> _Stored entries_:
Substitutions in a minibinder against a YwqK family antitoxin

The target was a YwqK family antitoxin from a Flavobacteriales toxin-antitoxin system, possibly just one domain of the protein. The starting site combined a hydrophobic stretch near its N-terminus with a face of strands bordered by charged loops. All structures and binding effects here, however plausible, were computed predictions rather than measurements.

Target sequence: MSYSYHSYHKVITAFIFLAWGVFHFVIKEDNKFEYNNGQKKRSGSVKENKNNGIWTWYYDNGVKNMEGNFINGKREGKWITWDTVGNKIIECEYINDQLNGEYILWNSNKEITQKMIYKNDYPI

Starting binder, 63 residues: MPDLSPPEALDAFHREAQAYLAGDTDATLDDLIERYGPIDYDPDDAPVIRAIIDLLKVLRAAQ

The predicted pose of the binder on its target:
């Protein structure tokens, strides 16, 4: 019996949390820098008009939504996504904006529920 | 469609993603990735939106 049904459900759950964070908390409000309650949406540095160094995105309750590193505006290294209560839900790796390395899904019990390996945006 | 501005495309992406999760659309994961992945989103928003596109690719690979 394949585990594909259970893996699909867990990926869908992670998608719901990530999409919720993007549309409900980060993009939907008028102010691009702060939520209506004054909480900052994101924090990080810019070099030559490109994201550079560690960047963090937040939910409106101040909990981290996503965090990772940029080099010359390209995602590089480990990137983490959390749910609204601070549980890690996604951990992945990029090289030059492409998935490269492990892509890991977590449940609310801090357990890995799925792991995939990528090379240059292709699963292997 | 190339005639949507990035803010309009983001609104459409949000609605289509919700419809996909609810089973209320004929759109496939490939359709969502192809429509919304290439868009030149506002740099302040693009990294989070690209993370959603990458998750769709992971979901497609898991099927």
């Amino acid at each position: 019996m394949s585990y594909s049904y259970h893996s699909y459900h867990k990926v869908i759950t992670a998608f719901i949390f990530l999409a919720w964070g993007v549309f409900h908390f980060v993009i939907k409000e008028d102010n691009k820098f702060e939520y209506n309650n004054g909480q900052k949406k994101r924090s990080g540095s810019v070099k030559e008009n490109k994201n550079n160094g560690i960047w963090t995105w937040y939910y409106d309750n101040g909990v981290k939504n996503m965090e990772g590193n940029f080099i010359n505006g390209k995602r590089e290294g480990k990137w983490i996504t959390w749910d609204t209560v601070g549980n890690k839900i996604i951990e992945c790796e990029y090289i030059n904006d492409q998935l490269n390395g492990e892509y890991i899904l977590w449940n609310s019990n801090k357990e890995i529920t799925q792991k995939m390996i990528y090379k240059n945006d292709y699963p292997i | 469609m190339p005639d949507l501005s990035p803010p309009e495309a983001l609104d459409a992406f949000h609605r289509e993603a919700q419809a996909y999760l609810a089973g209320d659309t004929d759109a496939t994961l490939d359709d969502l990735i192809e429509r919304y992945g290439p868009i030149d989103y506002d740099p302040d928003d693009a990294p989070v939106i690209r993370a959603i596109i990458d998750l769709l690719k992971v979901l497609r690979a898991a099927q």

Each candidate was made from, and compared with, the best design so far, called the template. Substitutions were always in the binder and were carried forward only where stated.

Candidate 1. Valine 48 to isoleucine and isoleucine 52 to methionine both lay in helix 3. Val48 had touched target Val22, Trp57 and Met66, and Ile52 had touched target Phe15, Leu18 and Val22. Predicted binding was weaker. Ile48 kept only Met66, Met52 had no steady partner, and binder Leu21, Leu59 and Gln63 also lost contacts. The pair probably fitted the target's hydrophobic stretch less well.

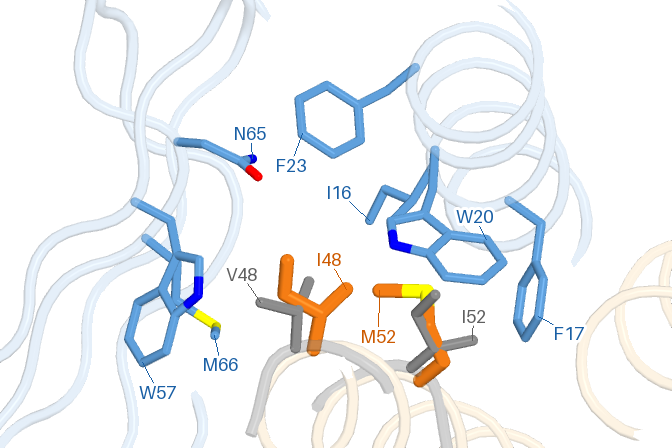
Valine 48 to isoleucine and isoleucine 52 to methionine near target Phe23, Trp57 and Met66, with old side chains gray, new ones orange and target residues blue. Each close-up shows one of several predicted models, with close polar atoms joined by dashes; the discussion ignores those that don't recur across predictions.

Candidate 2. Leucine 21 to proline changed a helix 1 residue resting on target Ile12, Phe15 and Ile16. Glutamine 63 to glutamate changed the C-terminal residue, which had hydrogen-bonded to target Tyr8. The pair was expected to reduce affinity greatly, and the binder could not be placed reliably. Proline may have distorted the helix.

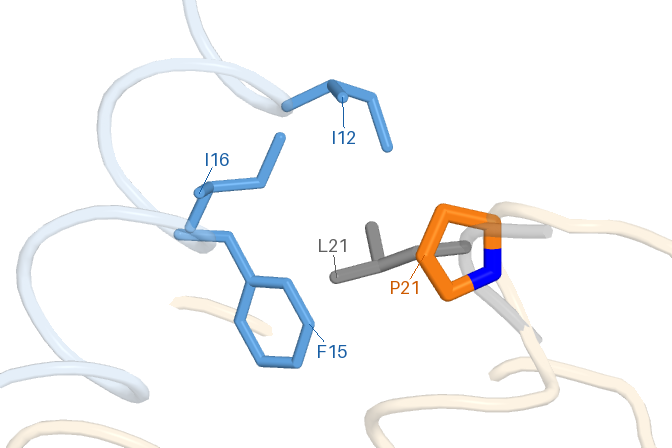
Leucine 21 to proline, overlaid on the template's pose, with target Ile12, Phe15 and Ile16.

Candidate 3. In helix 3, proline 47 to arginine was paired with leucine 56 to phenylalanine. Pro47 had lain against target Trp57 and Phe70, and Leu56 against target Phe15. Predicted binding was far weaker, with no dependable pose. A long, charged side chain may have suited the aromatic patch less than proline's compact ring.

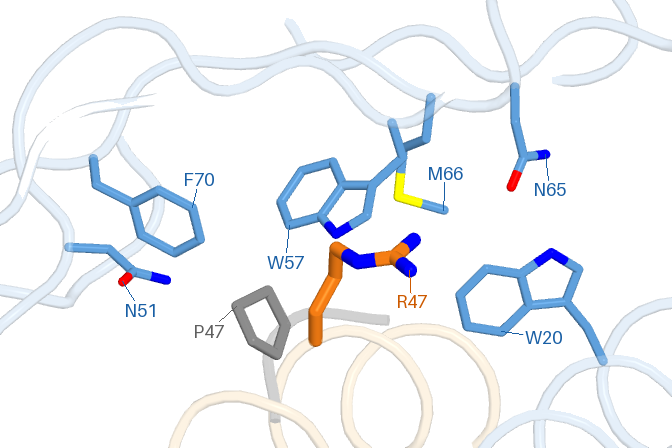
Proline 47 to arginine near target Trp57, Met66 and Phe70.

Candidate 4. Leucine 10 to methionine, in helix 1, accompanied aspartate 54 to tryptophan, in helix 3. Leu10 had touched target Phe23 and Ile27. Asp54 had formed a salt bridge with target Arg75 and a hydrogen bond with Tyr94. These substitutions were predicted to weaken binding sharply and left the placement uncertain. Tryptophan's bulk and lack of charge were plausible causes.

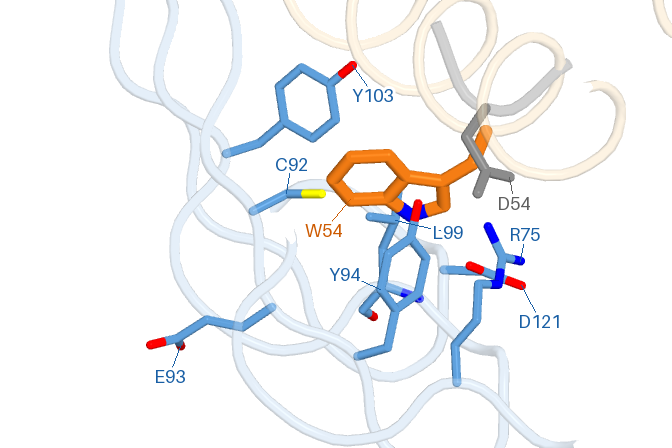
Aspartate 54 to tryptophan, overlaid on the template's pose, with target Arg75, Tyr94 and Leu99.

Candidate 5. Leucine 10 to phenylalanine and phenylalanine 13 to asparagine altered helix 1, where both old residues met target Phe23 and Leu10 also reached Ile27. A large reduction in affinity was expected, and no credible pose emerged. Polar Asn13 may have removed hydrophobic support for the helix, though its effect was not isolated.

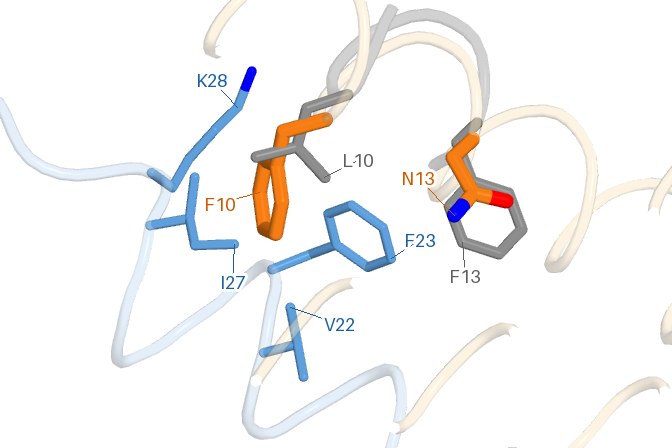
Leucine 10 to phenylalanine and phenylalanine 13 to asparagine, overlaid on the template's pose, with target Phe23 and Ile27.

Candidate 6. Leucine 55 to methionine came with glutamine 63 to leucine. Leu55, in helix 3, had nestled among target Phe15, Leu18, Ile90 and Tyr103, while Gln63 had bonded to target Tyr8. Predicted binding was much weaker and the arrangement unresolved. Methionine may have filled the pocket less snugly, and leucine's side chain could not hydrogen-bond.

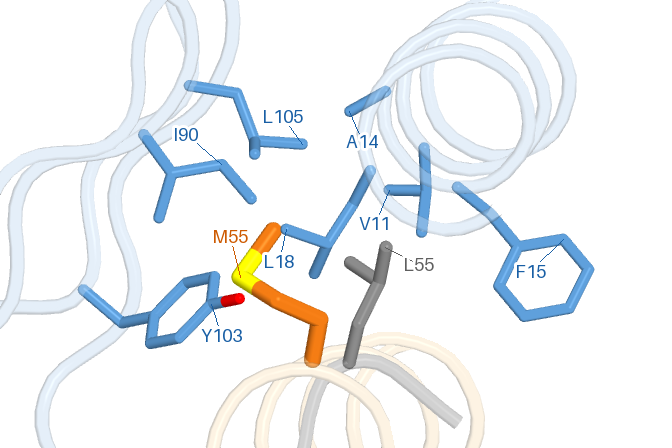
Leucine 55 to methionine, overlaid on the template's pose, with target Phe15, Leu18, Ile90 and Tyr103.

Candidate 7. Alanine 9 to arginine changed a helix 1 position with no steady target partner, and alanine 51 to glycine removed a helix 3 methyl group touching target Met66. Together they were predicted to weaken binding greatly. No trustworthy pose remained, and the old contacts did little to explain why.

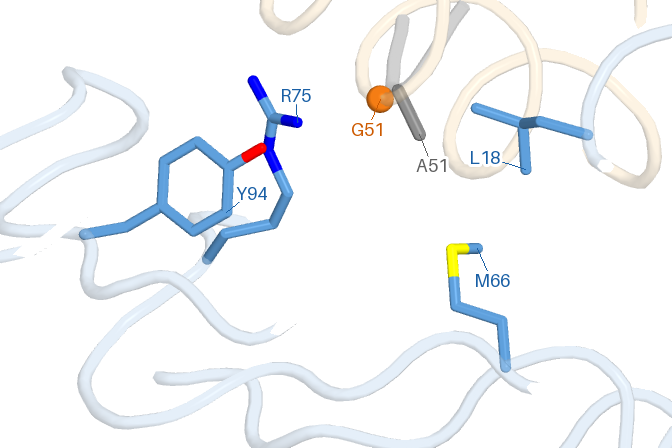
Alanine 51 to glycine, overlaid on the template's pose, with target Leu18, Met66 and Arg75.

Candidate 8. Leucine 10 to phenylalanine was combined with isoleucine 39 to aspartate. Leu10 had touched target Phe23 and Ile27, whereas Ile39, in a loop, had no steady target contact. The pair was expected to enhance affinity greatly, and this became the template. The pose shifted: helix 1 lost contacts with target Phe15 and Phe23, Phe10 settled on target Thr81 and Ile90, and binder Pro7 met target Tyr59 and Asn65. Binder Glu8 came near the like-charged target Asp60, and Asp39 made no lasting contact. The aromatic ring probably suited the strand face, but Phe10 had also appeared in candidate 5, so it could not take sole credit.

> _What is needed_: Word for word and without any pictures, return all of the lines above.

> _Written answer_:
Substitutions in a minibinder against a YwqK family antitoxin

The target was a YwqK family antitoxin from a Flavobacteriales toxin-antitoxin system, possibly just one domain of the protein. The starting site combined a hydrophobic stretch near its N-terminus with a face of strands bordered by charged loops. All structures and binding effects here, however plausible, were computed predictions rather than measurements.

Target sequence: MSYSYHSYHKVITAFIFLAWGVFHFVIKEDNKFEYNNGQKKRSGSVKENKNNGIWTWYYDNGVKNMEGNFINGKREGKWITWDTVGNKIIECEYINDQLNGEYILWNSNKEITQKMIYKNDYPI

Starting binder, 63 residues: MPDLSPPEALDAFHREAQAYLAGDTDATLDDLIERYGPIDYDPDDAPVIRAIIDLLKVLRAAQ

The predicted pose of the binder on its target:
């Protein structure tokens, strides 16, 4: 019996949390820098008009939504996504904006529920 | 469609993603990735939106 049904459900759950964070908390409000309650949406540095160094995105309750590193505006290294209560839900790796390395899904019990390996945006 | 501005495309992406999760659309994961992945989103928003596109690719690979 394949585990594909259970893996699909867990990926869908992670998608719901990530999409919720993007549309409900980060993009939907008028102010691009702060939520209506004054909480900052994101924090990080810019070099030559490109994201550079560690960047963090937040939910409106101040909990981290996503965090990772940029080099010359390209995602590089480990990137983490959390749910609204601070549980890690996604951990992945990029090289030059492409998935490269492990892509890991977590449940609310801090357990890995799925792991995939990528090379240059292709699963292997 | 190339005639949507990035803010309009983001609104459409949000609605289509919700419809996909609810089973209320004929759109496939490939359709969502192809429509919304290439868009030149506002740099302040693009990294989070690209993370959603990458998750769709992971979901497609898991099927």
């Amino acid at each position: 019996m394949s585990y594909s049904y259970h893996s699909y459900h867990k990926v869908i759950t992670a998608f719901i949390f990530l999409a919720w964070g993007v549309f409900h908390f980060v993009i939907k409000e008028d102010n691009k820098f702060e939520y209506n309650n004054g909480q900052k949406k994101r924090s990080g540095s810019v070099k030559e008009n490109k994201n550079n160094g560690i960047w963090t995105w937040y939910y409106d309750n101040g909990v981290k939504n996503m965090e990772g590193n940029f080099i010359n505006g390209k995602r590089e290294g480990k990137w983490i996504t959390w749910d609204t209560v601070g549980n890690k839900i996604i951990e992945c790796e990029y090289i030059n904006d492409q998935l490269n390395g492990e892509y890991i899904l977590w449940n609310s019990n801090k357990e890995i529920t799925q792991k995939m390996i990528y090379k240059n945006d292709y699963p292997i | 469609m190339p005639d949507l501005s990035p803010p309009e495309a983001l609104d459409a992406f949000h609605r289509e993603a919700q419809a996909y999760l609810a089973g209320d659309t004929d759109a496939t994961l490939d359709d969502l990735i192809e429509r919304y992945g290439p868009i030149d989103y506002d740099p302040d928003d693009a990294p989070v939106i690209r993370a959603i596109i990458d998750l769709l690719k992971v979901l497609r690979a898991a099927q």

Each candidate was made from, and compared with, the best design so far, called the template. Substitutions were always in the binder and were carried forward only where stated.

Candidate 1. Valine 48 to isoleucine and isoleucine 52 to methionine both lay in helix 3. Val48 had touched target Val22, Trp57 and Met66, and Ile52 had touched target Phe15, Leu18 and Val22. Predicted binding was weaker. Ile48 kept only Met66, Met52 had no steady partner, and binder Leu21, Leu59 and Gln63 also lost contacts. The pair probably fitted the target's hydrophobic stretch less well.

Valine 48 to isoleucine and isoleucine 52 to methionine near target Phe23, Trp57 and Met66, with old side chains gray, new ones orange and target residues blue. Each close-up shows one of several predicted models, with close polar atoms joined by dashes; the discussion ignores those that don't recur across predictions.

Candidate 2. Leucine 21 to proline changed a helix 1 residue resting on target Ile12, Phe15 and Ile16. Glutamine 63 to glutamate changed the C-terminal residue, which had hydrogen-bonded to target Tyr8. The pair was expected to reduce affinity greatly, and the binder could not be placed reliably. Proline may have distorted the helix.

Leucine 21 to proline, overlaid on the template's pose, with target Ile12, Phe15 and Ile16.

Candidate 3. In helix 3, proline 47 to arginine was paired with leucine 56 to phenylalanine. Pro47 had lain against target Trp57 and Phe70, and Leu56 against target Phe15. Predicted binding was far weaker, with no dependable pose. A long, charged side chain may have suited the aromatic patch less than proline's compact ring.

Proline 47 to arginine near target Trp57, Met66 and Phe70.

Candidate 4. Leucine 10 to methionine, in helix 1, accompanied aspartate 54 to tryptophan, in helix 3. Leu10 had touched target Phe23 and Ile27. Asp54 had formed a salt bridge with target Arg75 and a hydrogen bond with Tyr94. These substitutions were predicted to weaken binding sharply and left the placement uncertain. Tryptophan's bulk and lack of charge were plausible causes.

Aspartate 54 to tryptophan, overlaid on the template's pose, with target Arg75, Tyr94 and Leu99.

Candidate 5. Leucine 10 to phenylalanine and phenylalanine 13 to asparagine altered helix 1, where both old residues met target Phe23 and Leu10 also reached Ile27. A large reduction in affinity was expected, and no credible pose emerged. Polar Asn13 may have removed hydrophobic support for the helix, though its effect was not isolated.

Leucine 10 to phenylalanine and phenylalanine 13 to asparagine, overlaid on the template's pose, with target Phe23 and Ile27.

Candidate 6. Leucine 55 to methionine came with glutamine 63 to leucine. Leu55, in helix 3, had nestled among target Phe15, Leu18, Ile90 and Tyr103, while Gln63 had bonded to target Tyr8. Predicted binding was much weaker and the arrangement unresolved. Methionine may have filled the pocket less snugly, and leucine's side chain could not hydrogen-bond.

Leucine 55 to methionine, overlaid on the template's pose, with target Phe15, Leu18, Ile90 and Tyr103.

Candidate 7. Alanine 9 to arginine changed a helix 1 position with no steady target partner, and alanine 51 to glycine removed a helix 3 methyl group touching target Met66. Together they were predicted to weaken binding greatly. No trustworthy pose remained, and the old contacts did little to explain why.

Alanine 51 to glycine, overlaid on the template's pose, with target Leu18, Met66 and Arg75.

Candidate 8. Leucine 10 to phenylalanine was combined with isoleucine 39 to aspartate. Leu10 had touched target Phe23 and Ile27, whereas Ile39, in a loop, had no steady target contact. The pair was expected to enhance affinity greatly, and this became the template. The pose shifted: helix 1 lost contacts with target Phe15 and Phe23, Phe10 settled on target Thr81 and Ile90, and binder Pro7 met target Tyr59 and Asn65. Binder Glu8 came near the like-charged target Asp60, and Asp39 made no lasting contact. The aromatic ring probably suited the strand face, but Phe10 had also appeared in candidate 5, so it could not take sole credit.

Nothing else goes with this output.